| Requirement |
Return a copy of every line in the data below that contains "sequence".

| Working data |

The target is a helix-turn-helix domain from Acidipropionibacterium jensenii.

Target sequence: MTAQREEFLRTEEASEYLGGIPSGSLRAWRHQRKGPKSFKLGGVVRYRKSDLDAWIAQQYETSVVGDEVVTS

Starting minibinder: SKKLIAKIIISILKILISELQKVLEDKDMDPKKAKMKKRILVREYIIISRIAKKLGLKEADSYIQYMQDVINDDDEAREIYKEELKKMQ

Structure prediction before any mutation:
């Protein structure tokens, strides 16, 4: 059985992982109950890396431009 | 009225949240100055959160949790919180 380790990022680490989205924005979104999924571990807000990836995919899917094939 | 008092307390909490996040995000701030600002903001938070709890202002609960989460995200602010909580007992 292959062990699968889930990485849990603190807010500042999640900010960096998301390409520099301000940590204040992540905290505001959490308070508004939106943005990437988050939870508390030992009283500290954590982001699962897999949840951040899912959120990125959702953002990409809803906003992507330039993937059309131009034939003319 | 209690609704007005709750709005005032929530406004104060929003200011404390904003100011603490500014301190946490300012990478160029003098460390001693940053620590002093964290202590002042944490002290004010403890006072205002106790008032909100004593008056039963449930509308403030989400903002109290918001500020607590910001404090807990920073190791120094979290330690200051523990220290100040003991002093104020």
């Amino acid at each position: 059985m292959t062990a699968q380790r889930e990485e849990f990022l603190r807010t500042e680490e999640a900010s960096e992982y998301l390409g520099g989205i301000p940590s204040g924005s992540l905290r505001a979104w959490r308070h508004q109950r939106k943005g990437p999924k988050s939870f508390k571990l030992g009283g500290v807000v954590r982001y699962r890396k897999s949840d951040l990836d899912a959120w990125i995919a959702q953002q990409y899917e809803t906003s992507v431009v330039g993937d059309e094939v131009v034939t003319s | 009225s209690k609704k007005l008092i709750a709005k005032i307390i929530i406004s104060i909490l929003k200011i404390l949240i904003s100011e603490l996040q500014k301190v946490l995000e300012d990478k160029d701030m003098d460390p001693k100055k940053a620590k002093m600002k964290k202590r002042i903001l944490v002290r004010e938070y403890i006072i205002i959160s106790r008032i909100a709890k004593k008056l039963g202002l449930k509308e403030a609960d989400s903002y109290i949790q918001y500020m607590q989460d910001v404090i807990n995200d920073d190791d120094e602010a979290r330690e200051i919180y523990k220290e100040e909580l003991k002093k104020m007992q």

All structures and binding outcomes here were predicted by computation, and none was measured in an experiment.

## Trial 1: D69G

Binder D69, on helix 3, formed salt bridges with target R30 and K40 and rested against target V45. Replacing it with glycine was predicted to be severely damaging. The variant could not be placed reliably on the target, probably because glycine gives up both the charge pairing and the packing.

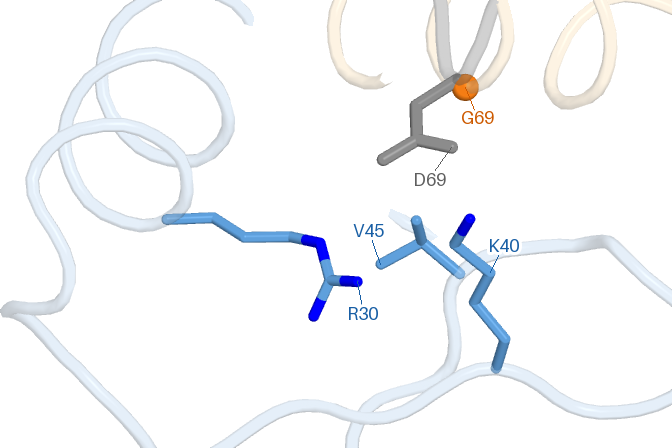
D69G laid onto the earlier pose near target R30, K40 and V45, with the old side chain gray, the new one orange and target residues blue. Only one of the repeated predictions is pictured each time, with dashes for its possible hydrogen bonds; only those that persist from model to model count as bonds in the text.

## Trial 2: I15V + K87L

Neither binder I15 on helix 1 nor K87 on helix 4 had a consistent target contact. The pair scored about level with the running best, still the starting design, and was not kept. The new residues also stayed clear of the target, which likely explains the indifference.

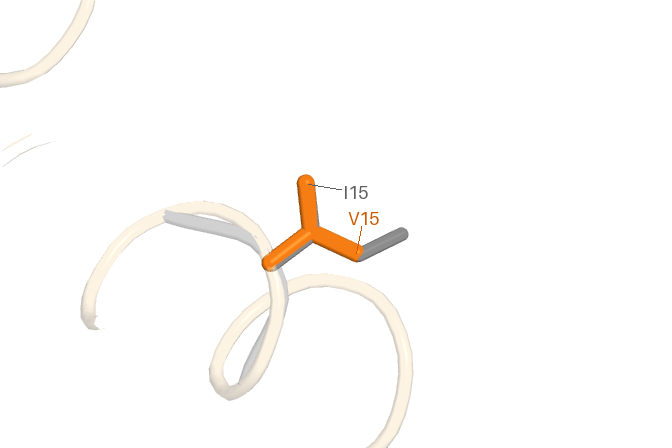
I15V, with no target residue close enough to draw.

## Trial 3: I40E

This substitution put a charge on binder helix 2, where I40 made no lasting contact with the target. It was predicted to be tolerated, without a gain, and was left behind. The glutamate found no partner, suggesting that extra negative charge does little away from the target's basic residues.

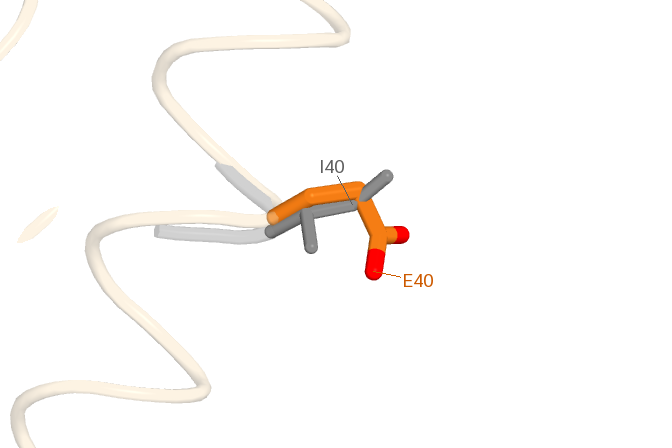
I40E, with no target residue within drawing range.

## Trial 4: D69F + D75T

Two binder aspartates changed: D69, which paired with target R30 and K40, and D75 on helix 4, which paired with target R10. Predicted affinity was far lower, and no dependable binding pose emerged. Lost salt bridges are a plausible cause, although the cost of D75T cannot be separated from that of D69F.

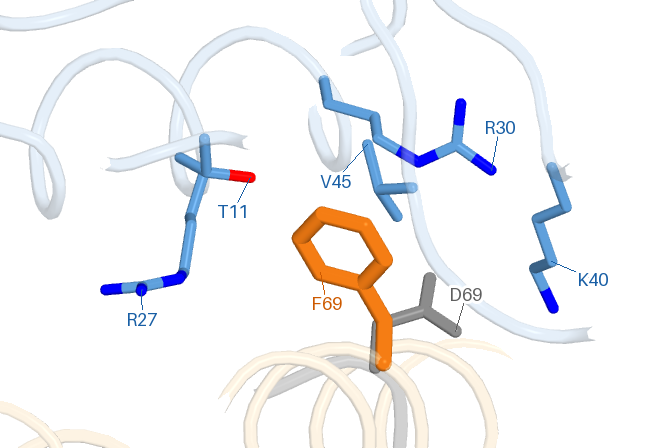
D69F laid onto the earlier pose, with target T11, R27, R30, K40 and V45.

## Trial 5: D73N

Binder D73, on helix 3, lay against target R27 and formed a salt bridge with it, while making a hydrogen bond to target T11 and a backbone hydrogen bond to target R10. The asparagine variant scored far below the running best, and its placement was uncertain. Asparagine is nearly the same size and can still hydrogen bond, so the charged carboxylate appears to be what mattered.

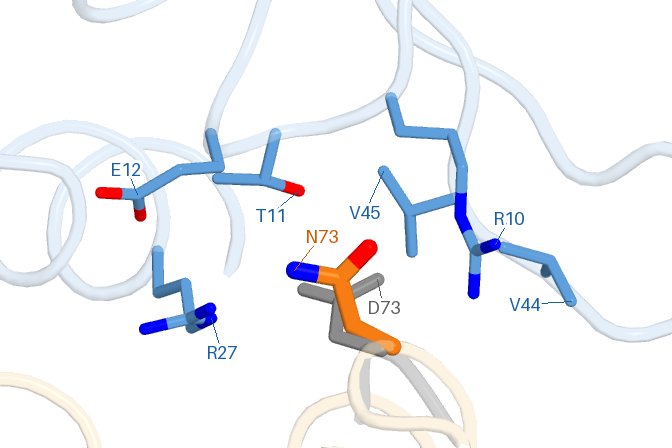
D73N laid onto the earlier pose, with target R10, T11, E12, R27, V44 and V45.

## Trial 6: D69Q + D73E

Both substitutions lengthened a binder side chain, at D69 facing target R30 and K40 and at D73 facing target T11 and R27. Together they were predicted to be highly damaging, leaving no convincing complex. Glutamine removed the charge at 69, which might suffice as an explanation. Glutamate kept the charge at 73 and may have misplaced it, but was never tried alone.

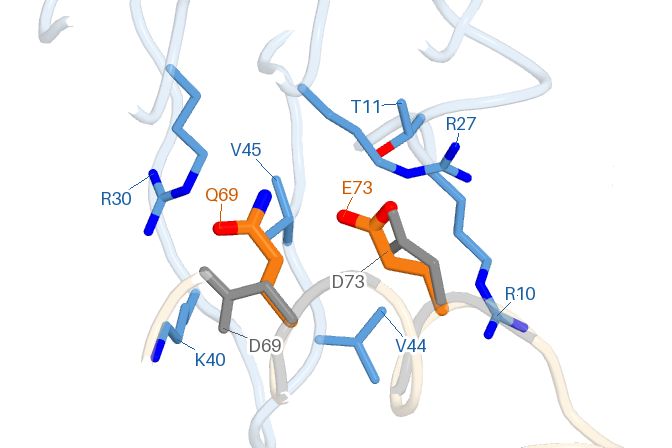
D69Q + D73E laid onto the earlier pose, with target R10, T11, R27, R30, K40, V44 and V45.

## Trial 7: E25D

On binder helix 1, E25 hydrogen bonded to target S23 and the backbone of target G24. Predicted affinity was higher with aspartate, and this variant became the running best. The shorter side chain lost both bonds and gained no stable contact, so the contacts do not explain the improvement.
---
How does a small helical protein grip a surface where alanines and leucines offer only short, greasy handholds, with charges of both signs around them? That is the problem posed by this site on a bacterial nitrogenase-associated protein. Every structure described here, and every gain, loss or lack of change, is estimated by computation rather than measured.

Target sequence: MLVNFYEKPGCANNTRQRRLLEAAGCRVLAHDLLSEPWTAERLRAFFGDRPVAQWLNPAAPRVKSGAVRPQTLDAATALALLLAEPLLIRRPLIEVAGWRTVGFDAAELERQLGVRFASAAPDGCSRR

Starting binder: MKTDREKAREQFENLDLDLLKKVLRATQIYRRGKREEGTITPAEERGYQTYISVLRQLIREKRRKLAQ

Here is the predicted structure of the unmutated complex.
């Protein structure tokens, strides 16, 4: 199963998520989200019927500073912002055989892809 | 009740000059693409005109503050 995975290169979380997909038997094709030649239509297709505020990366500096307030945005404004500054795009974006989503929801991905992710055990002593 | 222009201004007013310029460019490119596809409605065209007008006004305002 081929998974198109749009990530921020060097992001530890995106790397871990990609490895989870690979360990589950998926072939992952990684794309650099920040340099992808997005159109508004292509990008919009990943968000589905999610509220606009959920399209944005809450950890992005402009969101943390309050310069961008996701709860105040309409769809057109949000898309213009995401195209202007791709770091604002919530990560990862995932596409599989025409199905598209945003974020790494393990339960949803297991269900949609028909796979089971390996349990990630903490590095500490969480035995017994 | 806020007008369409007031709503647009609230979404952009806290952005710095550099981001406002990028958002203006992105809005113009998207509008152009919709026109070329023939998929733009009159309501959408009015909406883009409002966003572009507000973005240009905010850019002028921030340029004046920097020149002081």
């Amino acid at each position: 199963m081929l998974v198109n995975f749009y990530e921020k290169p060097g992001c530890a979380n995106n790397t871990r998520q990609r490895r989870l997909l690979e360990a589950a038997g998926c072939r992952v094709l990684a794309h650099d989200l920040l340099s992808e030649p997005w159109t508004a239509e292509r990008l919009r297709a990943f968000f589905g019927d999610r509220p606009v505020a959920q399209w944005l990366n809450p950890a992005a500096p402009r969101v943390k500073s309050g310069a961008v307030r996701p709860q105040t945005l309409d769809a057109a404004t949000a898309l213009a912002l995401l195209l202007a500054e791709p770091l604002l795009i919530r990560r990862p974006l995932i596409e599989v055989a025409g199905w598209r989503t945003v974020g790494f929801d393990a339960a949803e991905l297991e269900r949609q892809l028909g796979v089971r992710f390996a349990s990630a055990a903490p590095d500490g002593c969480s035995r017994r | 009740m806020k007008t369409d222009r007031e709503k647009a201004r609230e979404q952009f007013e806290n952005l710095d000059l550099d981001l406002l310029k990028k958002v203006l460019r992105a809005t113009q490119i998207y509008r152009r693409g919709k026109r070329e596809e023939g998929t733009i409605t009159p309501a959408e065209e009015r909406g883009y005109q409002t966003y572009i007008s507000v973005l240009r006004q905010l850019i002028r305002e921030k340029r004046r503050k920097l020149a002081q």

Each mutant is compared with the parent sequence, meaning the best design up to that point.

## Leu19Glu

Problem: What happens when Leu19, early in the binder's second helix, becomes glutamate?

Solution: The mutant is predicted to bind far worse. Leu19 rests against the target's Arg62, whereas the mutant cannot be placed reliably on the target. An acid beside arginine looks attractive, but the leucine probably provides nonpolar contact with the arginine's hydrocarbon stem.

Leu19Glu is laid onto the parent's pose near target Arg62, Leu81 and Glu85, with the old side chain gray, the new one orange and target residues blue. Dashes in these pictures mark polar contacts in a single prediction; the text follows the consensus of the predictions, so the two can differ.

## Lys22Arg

| Reply |
Target sequence: MTAQREEFLRTEEASEYLGGIPSGSLRAWRHQRKGPKSFKLGGVVRYRKSDLDAWIAQQYETSVVGDEVVTS
Target sequence: MLVNFYEKPGCANNTRQRRLLEAAGCRVLAHDLLSEPWTAERLRAFFGDRPVAQWLNPAAPRVKSGAVRPQTLDAATALALLLAEPLLIRRPLIEVAGWRTVGFDAAELERQLGVRFASAAPDGCSRR
Each mutant is compared with the parent sequence, meaning the best design up to that point.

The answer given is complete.